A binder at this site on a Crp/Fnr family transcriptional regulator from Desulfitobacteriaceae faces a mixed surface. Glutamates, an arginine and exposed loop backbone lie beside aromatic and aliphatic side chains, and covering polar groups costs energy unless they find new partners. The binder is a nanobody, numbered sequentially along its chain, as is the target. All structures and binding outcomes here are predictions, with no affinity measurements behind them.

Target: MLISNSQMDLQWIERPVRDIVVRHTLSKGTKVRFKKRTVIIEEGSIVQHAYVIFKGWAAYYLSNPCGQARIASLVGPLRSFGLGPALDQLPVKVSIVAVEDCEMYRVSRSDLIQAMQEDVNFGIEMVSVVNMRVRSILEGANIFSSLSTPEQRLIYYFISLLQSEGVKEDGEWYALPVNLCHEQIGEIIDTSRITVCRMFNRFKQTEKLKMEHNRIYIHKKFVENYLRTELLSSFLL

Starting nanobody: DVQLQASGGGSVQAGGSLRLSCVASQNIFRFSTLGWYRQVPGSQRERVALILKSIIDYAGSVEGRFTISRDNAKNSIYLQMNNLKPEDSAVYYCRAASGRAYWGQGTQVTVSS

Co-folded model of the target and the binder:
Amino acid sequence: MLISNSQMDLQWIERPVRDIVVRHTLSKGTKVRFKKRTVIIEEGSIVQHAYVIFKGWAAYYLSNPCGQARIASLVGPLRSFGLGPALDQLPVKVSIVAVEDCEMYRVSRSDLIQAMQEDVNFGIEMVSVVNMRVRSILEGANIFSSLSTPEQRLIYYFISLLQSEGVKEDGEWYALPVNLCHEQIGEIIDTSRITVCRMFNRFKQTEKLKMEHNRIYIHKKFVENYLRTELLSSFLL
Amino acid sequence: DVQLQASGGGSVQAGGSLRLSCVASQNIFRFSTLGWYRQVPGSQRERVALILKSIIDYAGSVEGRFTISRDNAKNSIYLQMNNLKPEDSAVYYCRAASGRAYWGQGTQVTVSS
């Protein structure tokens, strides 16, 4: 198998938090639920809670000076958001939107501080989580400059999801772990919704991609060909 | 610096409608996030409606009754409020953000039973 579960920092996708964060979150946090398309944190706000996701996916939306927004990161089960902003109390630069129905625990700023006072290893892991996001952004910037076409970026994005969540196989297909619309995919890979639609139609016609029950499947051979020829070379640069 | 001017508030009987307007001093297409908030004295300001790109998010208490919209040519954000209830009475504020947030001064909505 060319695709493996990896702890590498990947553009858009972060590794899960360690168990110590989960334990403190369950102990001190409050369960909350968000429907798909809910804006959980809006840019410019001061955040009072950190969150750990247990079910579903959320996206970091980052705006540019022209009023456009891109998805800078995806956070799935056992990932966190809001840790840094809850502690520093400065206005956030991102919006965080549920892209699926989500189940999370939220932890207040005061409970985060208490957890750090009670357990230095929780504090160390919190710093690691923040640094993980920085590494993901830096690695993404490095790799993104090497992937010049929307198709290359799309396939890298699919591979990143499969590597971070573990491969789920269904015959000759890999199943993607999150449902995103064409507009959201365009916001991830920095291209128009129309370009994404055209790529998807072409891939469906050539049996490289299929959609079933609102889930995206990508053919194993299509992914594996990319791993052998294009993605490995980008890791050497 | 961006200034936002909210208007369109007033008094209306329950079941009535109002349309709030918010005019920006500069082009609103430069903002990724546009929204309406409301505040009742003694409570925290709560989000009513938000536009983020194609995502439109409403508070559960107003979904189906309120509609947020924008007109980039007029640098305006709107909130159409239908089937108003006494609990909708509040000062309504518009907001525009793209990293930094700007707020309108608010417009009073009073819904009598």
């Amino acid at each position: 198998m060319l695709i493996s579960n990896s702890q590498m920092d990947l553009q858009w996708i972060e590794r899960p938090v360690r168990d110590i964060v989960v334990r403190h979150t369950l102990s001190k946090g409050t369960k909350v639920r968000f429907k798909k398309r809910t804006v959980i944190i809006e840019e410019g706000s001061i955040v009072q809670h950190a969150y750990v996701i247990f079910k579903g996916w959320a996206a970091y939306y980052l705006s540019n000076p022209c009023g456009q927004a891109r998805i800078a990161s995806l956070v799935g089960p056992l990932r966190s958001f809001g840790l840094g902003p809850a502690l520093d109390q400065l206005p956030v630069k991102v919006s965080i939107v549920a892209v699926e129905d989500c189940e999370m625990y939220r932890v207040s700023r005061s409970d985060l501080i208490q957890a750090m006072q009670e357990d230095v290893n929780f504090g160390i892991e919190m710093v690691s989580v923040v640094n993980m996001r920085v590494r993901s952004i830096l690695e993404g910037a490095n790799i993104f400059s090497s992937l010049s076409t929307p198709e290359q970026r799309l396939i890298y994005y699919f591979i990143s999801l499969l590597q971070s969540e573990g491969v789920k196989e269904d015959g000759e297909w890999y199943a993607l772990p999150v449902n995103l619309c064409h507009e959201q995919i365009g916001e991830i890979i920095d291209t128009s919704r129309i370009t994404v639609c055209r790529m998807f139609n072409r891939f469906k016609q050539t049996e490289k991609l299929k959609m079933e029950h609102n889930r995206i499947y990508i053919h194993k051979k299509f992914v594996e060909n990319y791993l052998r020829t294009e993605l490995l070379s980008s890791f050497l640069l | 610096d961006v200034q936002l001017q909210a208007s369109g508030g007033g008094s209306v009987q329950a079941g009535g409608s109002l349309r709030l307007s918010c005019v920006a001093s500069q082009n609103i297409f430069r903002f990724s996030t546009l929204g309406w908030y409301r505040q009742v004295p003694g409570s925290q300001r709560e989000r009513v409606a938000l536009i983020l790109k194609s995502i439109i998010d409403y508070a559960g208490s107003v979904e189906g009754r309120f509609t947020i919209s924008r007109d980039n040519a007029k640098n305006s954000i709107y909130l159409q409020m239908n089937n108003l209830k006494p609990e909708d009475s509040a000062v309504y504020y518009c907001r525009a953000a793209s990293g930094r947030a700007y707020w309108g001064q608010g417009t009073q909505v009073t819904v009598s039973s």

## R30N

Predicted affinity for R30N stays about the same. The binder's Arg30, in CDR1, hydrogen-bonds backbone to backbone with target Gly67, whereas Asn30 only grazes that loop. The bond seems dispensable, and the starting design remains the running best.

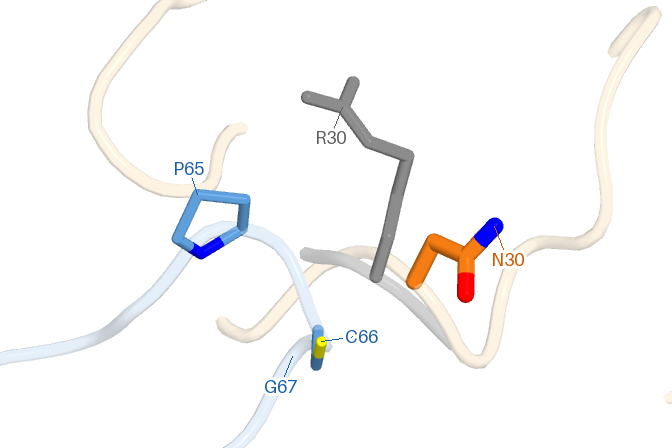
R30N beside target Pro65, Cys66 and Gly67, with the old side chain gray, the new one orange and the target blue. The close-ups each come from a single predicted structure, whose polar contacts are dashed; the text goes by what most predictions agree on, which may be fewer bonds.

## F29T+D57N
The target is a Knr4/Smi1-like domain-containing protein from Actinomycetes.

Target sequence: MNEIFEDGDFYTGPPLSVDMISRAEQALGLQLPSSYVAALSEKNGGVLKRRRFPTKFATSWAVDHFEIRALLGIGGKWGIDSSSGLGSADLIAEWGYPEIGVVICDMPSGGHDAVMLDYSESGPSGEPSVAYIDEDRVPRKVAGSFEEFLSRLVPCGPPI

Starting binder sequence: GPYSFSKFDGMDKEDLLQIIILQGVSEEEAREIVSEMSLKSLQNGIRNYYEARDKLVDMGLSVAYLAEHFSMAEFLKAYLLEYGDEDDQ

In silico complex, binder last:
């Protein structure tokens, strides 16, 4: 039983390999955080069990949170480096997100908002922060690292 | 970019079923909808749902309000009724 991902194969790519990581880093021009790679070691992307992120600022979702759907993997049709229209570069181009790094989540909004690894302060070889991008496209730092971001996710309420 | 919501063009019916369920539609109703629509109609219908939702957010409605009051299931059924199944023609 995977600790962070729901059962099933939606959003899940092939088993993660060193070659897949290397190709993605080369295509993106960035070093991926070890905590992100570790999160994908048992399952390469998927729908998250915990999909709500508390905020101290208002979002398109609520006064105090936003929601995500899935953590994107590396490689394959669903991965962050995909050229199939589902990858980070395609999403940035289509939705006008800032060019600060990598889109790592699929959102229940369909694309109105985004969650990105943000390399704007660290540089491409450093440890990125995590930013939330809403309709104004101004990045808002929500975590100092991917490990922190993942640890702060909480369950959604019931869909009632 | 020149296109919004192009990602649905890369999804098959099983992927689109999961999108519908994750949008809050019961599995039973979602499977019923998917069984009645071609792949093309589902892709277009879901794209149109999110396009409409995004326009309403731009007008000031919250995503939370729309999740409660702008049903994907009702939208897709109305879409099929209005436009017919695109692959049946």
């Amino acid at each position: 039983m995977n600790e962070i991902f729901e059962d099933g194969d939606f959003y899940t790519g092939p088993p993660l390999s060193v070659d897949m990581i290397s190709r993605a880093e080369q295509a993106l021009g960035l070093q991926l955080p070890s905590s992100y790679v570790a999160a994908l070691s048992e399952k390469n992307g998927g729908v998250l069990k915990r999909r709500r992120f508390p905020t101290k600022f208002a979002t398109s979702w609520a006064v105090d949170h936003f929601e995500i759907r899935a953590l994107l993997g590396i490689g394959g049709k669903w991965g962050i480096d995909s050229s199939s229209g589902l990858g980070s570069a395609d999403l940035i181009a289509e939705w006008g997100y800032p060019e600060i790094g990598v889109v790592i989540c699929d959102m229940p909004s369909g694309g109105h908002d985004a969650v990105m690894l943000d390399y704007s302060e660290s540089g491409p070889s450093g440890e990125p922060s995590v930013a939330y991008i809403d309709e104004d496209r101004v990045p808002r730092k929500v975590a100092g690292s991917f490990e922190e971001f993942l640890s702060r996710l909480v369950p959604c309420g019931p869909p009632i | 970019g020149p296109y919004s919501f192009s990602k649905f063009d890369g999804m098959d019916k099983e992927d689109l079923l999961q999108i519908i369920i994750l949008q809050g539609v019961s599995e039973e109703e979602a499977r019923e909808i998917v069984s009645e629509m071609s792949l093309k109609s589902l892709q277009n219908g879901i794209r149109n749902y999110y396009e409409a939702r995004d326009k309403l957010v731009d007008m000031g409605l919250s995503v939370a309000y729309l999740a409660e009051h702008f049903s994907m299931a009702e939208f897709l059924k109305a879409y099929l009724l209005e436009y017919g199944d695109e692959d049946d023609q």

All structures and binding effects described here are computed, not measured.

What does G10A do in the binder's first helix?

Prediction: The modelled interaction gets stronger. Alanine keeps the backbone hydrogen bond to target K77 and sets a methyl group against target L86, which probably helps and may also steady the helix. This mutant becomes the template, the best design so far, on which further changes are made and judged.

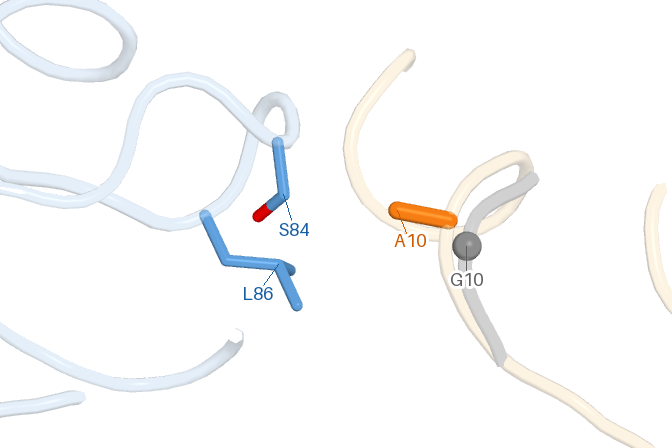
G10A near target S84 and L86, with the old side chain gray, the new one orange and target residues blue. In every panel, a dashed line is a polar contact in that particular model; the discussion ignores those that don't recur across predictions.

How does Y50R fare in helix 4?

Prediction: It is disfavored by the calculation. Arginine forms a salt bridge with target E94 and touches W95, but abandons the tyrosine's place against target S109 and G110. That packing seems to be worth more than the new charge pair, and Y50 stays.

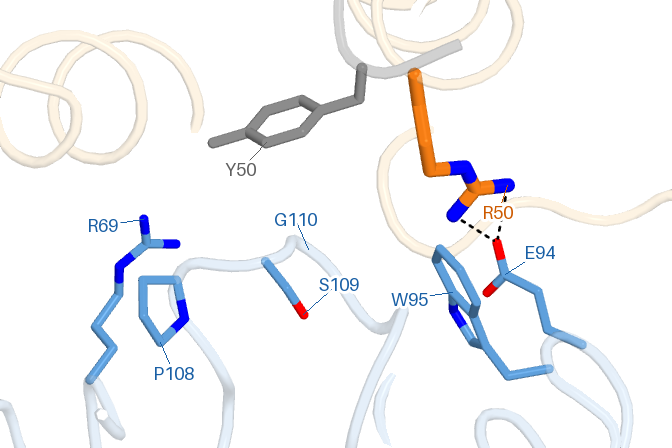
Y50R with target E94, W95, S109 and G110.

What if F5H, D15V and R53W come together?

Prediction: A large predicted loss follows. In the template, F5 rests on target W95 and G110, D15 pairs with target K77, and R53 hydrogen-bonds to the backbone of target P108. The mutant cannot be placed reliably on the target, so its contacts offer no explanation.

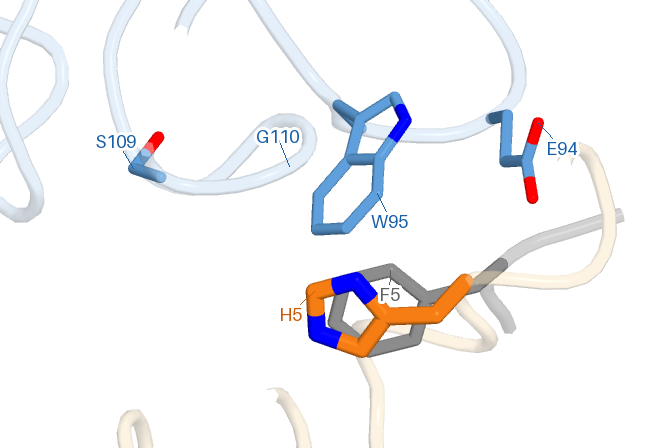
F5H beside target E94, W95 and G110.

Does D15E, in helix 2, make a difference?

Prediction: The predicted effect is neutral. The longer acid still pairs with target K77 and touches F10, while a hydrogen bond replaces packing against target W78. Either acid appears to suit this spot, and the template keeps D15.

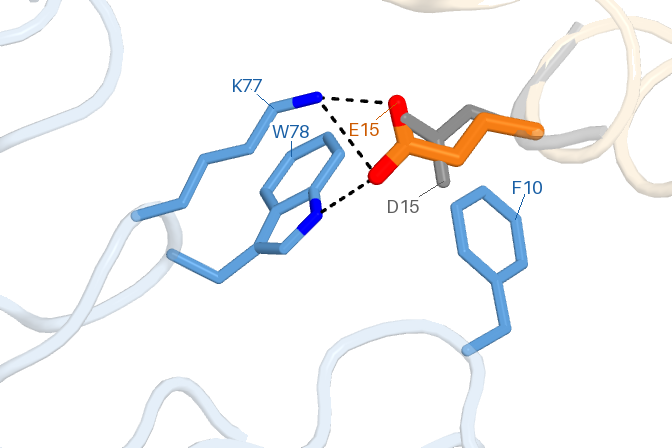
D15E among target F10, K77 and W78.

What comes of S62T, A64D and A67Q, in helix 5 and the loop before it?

What to work on: Starting at the line above that holds "What does G10A", return each line up to and including the one that holds "How does Y50R fare in helix 4?", exactly as written, minus any pictures.

Your solution:
What does G10A do in the binder's first helix?

Prediction: The modelled interaction gets stronger. Alanine keeps the backbone hydrogen bond to target K77 and sets a methyl group against target L86, which probably helps and may also steady the helix. This mutant becomes the template, the best design so far, on which further changes are made and judged.

G10A near target S84 and L86, with the old side chain gray, the new one orange and target residues blue. In every panel, a dashed line is a polar contact in that particular model; the discussion ignores those that don't recur across predictions.

How does Y50R fare in helix 4?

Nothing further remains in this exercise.